My decision to spend my dream vacation in the corners of South West China, Yangshuo, felt similar to choosing exotic food on a menu, based solely on the name. I was spinning the wheel, randomly trying to pick the correct door behind which a grand prize might lurk. You blindly hope you’re getting something that doesn’t leave you disappointed, and the thought of bagging a pistol, well, isn’t that the motivation behind the risk? Simple probability says it’s likely you’ll miss that one, perfect choice. What are your chances of winning the lottery? Not very high, we’re told. But then, someone is going to win. Logic gives birth to reason. And reason, I couldn’t deny: photos of limestone peaks rising as gods making way for the golden sun. I chose wisely: “door number 3 please”. But reason, sometimes, is a forest fire.

A bus from Guilin is the most popular way of getting to Yangshuo. Some take the Li River by boat, but I didn’t have time to invest in such a venture. The burly bus left me close to West Street where tourists furnish the roads like Indians at a cricket game. I immediately boarded a motorcycle taxi to the Yangshuo Snow Lion Riverside Resort, which rests perfectly on the Li River. As the motorcycle drew me closer to my lodging I felt the breath of Yangshuo slowly inhale my heart. The green land moved across my eyes like a time machine as I stepped into the stories and the lives of ancient China.
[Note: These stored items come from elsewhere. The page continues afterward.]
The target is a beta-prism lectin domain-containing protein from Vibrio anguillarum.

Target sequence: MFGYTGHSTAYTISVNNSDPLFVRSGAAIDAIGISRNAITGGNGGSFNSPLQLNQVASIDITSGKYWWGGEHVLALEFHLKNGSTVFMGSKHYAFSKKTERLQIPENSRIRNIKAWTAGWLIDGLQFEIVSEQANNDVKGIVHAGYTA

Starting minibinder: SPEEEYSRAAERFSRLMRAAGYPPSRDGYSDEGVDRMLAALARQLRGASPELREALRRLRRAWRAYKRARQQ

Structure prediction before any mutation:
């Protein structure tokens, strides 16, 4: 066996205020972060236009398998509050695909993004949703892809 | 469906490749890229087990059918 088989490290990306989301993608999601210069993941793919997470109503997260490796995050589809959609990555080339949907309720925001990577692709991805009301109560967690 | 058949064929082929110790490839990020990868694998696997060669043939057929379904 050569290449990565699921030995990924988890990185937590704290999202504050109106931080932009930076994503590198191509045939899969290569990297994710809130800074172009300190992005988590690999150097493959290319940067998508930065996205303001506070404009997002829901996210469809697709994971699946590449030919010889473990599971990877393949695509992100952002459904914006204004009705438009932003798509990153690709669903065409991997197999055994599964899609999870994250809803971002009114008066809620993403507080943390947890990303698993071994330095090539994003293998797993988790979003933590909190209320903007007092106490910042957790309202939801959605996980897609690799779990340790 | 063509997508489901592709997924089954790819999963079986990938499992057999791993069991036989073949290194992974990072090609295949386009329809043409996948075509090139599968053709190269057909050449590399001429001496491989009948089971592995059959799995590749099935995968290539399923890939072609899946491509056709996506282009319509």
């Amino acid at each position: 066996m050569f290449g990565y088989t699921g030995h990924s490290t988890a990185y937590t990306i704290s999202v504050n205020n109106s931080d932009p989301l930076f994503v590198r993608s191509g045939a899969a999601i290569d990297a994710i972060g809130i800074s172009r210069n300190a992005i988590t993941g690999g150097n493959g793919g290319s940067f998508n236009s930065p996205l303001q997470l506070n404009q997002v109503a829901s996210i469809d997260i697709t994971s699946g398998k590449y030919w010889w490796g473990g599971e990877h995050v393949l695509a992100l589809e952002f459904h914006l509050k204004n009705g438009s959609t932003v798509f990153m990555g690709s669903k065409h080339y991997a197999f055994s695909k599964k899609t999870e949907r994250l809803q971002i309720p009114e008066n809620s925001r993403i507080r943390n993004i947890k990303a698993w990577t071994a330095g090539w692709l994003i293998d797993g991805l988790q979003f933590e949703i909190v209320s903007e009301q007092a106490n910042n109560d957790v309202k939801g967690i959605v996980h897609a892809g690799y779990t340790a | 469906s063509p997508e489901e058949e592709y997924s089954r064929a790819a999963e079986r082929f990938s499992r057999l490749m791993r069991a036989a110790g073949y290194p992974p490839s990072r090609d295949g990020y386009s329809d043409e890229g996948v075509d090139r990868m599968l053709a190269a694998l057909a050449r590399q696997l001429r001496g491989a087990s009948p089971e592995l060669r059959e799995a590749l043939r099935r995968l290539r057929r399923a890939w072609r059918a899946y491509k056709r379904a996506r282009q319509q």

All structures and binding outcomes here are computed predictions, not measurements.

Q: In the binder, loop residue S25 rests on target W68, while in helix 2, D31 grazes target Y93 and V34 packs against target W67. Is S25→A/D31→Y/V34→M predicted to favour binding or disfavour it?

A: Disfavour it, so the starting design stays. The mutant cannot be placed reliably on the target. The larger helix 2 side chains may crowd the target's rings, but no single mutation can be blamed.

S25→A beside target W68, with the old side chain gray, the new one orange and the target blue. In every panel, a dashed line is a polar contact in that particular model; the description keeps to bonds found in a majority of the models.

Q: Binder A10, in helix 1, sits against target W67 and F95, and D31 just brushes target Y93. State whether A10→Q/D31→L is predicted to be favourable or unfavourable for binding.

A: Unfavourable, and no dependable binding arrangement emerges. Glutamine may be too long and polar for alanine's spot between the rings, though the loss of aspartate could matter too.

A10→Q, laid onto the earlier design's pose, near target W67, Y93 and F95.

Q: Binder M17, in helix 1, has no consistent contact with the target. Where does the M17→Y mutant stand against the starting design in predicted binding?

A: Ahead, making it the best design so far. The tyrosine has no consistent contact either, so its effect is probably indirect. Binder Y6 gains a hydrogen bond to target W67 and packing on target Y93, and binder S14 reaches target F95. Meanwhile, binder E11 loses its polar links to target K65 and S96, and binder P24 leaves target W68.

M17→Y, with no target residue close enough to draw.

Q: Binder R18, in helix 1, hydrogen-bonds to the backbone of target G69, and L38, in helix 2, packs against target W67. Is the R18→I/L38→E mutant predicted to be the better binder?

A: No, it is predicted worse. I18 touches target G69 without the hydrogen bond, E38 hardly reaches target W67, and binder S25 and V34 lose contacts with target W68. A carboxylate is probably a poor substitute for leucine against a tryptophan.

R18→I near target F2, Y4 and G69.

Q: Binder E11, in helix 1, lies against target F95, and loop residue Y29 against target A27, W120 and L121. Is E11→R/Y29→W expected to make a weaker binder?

The unpredictable Karst landscape testified to earth untouched, unharmed by the ticking of the clock. Rice paddies, green and yellow, proudly displayed China’s prize crop. Workers ploughed their fields. Shifting scenery carried on like a movie, one wished had no end. The emergence of the moon’s reflection, bleeding into the Li River, brought awakening to my trance-like state. My guidebook promised a short drive from West Street to the Snow Lion Resort. But numbness in my backside testified to well over five minutes of motorcycle riding. Open tar roads became narrow dusty paths, street lights faded, local village fires blurred my vision, and suddenly then slowly, fear began to move through my veins like a steam locomotive.

I tapped the shoulder of the driver and turned my palms towards the early night sky in petition of this wandering. His head remained steady and stony, dead to my request. I pushed harder this time, on both of his shoulders, with barbaric shouting, into the dirty drum of his ear. A sharp, bony elbow came at me like a boomerang and almost forced me into the fast moving, coffee-brown earth below. Then he turned his head to face me, and pulled up his shirt to show a long, rusty machete hugged by the stale skin of his stomach. I had been warned. Dread bent every organ in my body, horror held me under a sea of panic. I was being kidnapped.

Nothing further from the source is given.